** Opening Excerpted data block **
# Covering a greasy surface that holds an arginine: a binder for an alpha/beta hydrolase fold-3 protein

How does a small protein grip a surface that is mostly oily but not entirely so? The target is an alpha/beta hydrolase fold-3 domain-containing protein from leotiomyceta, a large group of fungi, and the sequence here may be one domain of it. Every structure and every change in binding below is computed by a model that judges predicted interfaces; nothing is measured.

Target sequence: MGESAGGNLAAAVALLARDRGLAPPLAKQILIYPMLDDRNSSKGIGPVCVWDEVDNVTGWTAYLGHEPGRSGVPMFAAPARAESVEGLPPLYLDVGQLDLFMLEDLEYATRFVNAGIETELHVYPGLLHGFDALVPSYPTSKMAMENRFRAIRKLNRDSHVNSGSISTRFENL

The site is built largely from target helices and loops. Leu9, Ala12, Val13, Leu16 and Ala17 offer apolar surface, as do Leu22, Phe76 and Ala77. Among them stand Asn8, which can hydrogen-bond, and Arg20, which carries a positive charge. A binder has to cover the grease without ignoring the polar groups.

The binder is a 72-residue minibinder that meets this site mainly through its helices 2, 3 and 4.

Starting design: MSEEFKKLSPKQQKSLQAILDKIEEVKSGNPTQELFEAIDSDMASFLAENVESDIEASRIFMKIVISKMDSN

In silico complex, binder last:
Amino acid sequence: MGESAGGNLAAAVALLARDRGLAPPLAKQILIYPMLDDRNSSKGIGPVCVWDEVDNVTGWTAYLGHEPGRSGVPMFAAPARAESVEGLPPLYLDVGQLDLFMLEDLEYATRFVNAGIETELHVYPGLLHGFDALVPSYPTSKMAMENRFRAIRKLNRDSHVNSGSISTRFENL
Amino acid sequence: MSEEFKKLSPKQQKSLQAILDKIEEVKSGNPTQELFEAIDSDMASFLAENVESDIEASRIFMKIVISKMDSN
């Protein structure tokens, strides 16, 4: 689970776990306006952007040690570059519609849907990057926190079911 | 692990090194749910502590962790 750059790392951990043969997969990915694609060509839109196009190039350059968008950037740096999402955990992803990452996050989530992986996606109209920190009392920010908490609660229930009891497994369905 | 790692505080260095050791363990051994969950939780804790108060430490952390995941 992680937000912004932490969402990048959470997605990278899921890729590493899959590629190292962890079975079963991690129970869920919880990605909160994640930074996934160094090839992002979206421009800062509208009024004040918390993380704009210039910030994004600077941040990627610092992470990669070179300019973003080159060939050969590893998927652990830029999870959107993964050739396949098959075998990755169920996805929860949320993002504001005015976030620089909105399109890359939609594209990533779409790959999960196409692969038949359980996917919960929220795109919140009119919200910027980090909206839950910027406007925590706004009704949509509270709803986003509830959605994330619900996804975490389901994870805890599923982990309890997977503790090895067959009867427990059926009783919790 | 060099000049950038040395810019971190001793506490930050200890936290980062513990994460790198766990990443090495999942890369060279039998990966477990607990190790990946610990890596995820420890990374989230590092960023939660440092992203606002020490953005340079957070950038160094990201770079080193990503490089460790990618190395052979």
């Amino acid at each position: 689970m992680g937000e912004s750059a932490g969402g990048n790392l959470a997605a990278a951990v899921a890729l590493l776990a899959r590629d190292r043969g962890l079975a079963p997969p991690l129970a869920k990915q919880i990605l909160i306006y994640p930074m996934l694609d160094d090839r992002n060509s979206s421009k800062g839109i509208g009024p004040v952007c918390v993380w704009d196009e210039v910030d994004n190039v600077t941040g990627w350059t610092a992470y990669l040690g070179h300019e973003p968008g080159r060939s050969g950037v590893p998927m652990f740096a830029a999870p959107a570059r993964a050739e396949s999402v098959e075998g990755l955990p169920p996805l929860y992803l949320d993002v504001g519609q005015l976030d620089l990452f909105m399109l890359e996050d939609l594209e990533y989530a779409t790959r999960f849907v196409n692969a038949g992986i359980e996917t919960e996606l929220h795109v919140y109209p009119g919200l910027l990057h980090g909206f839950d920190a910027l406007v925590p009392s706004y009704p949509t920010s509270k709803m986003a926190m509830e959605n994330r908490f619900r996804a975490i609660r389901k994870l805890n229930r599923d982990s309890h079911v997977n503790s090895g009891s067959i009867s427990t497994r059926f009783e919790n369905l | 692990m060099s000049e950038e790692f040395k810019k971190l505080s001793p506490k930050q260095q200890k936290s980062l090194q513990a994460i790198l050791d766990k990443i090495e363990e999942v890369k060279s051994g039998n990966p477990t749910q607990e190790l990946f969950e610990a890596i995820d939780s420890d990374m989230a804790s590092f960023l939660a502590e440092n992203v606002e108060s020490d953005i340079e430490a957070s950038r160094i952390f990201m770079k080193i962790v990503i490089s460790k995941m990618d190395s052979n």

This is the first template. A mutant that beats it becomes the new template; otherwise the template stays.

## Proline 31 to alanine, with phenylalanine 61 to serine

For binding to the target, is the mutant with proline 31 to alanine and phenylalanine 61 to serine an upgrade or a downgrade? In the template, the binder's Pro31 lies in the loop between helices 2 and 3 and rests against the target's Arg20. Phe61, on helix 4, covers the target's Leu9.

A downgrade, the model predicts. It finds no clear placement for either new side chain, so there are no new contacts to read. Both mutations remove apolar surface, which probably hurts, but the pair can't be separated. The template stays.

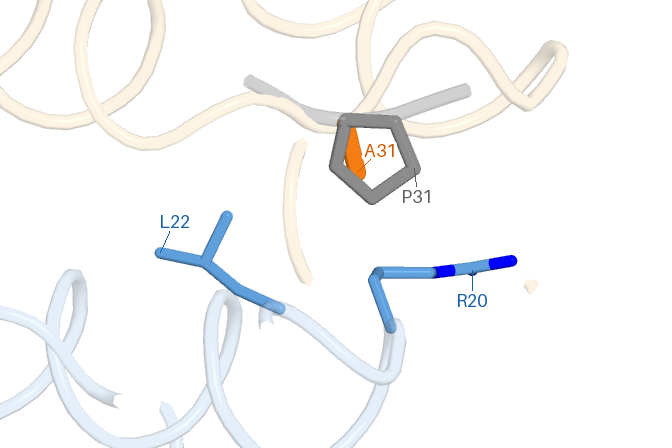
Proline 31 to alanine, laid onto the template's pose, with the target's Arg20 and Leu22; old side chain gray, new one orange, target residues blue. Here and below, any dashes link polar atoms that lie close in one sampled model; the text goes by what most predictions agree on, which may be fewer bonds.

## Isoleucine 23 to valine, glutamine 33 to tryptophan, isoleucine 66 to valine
** Closing Excerpted data block **
▸ **Task requirements**: The lines to return are those in the entries above that hold "chain".

▸ **Task result**:
A downgrade, the model predicts. It finds no clear placement for either new side chain, so there are no new contacts to read. Both mutations remove apolar surface, which probably hurts, but the pair can't be separated. The template stays.
Proline 31 to alanine, laid onto the template's pose, with the target's Arg20 and Leu22; old side chain gray, new one orange, target residues blue. Here and below, any dashes link polar atoms that lie close in one sampled model; the text goes by what most predictions agree on, which may be fewer bonds.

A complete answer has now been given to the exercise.